RaineJen, I paid 550 euro for the smaller ones and up from there. The euro today is 1.2338 which would make the viola 678.59 USD. A decent price compared to being in a trade-in program at at shop. Our shop has traded these in at full value if there hasn’t been a student needing it, but typically, they stay in my group. I have a special 33.5 cm, two-cornered one with a cat design on the back that I can’t sell because I love it so much, so I do rent that one to keep it played, to a long-time student.

I don’t know if the price has been raised on these violas or not. You’d have to call and check. In my group there is about one of each corresponding violin size, which the parents wait for, and then sell to each other at the same price they bought it for. Because of this, I haven’t ordered new ones in a while. At one point I ordered 5, which were shipped by the regular mail to me, for five students needing one, and there have been a handful more ordered, but we’ve been trading those around to each other since.

We have a great local shop that’s always come up with high tension strings for the instruments. In fact I think Dominant is making high tension short strings now, but it’s been a while since I’ve been the one to buy them, so I am not sure about this. You should call your luthier.

Oh and the hole-in-the-heart. Not for me. I bought a ‘doctored’ cheap Eastman when I first heard of this and it was simply awful sounding compared to regular violins and to the Sabatier violas.

Hope this helps!
Catherine

Lauren said: Aug 13, 2012
Lauren Lamont
Suzuki Association Member
Violin, Viola
Edmonds, WA
33 posts

I’ve had couple viola students with hole in the heart small violas and their violas sounded terrific.

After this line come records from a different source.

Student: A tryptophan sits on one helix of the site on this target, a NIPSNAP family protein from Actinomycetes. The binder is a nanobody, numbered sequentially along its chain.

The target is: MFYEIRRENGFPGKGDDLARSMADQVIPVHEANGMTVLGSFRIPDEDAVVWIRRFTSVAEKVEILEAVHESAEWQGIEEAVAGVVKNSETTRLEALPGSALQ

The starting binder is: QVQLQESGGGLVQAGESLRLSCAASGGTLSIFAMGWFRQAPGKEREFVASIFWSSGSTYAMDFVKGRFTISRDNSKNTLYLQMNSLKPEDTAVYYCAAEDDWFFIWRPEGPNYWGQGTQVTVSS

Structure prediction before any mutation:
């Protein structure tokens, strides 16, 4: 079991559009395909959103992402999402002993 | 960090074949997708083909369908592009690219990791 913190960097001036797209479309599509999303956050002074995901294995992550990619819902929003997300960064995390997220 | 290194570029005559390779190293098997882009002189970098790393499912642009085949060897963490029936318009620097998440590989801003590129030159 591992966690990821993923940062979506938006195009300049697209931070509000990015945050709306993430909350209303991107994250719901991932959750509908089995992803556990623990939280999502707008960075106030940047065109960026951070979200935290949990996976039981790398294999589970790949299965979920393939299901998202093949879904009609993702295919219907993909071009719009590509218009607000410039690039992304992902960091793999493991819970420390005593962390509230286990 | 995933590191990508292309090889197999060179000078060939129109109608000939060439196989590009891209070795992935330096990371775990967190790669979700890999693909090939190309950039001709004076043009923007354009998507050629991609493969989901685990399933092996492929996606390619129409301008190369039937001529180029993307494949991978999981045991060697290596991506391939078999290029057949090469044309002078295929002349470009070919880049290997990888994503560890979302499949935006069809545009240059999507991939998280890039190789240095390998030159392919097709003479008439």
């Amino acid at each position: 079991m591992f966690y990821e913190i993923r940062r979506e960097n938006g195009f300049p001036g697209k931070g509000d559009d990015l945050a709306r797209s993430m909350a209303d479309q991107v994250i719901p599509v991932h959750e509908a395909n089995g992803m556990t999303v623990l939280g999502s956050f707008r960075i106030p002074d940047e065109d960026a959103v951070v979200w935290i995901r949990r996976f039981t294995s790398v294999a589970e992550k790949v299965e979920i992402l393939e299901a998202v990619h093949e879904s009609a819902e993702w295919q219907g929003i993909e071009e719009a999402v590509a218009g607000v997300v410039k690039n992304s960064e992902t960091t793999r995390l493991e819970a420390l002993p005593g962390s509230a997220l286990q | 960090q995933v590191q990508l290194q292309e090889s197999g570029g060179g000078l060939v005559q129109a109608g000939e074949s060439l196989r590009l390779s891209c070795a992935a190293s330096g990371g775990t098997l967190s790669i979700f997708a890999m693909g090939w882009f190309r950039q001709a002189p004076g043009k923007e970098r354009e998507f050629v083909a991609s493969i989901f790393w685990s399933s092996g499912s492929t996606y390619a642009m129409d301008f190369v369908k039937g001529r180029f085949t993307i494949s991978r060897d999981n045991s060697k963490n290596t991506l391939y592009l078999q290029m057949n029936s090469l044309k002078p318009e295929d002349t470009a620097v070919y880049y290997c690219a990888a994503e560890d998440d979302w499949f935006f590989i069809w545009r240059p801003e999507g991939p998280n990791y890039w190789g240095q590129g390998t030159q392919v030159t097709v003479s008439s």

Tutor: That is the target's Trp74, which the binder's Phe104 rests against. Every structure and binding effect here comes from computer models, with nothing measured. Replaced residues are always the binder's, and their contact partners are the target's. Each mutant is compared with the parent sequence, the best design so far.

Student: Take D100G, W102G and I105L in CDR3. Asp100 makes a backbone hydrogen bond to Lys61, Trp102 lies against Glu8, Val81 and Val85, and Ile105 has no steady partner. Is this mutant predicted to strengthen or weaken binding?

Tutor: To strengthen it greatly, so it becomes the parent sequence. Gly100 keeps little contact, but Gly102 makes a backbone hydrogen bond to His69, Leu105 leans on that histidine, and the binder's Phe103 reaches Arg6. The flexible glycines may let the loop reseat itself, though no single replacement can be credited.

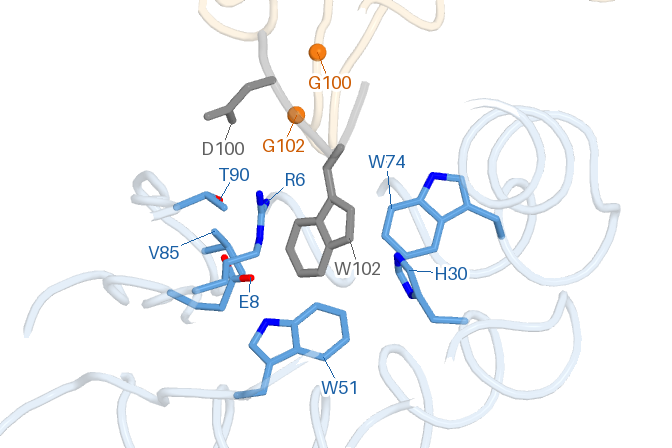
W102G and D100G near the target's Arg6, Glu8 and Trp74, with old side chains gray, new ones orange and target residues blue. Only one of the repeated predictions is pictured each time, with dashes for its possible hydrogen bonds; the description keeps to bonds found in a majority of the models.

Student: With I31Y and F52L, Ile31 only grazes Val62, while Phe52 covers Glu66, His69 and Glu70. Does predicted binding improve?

I wonder if Luthier technique varies greatly on this. Dorothy Smith in Bellingham, WA, Allegro Strings, does a great job on these.

Sent from my iPhone

Jennifer Visick said: Aug 13, 2012
Jennifer VisickForum Moderator
Suzuki Association Member
Viola, Suzuki in the Schools, Violin
998 posts

The luthier who does the hole-in-the-heart conversion for us is Jim Brown in Claremont, CA (www.jbviolin.com). So far we are very pleased with every conversion he’s done—they all sound better than before; the C string speaks quite well for tiny instruments.

Just to be clear, we’re talking about a small hole in the top of the instrument (slightly larger in diameter than the soundpost), right under the treble foot of the bridge, and a (longer) soundpost is then glued to the treble foot of the bridge, without touching the sides of the hole.

Maybe it only works for certain instruments. Or, as Lauren says, perhaps luthier techniques vary quite a bit… Oh, and we’re also talking smaller than 12 inch instruments—I understand the “this is better C-string tone” effect gradually disappears as the instrument gets larger.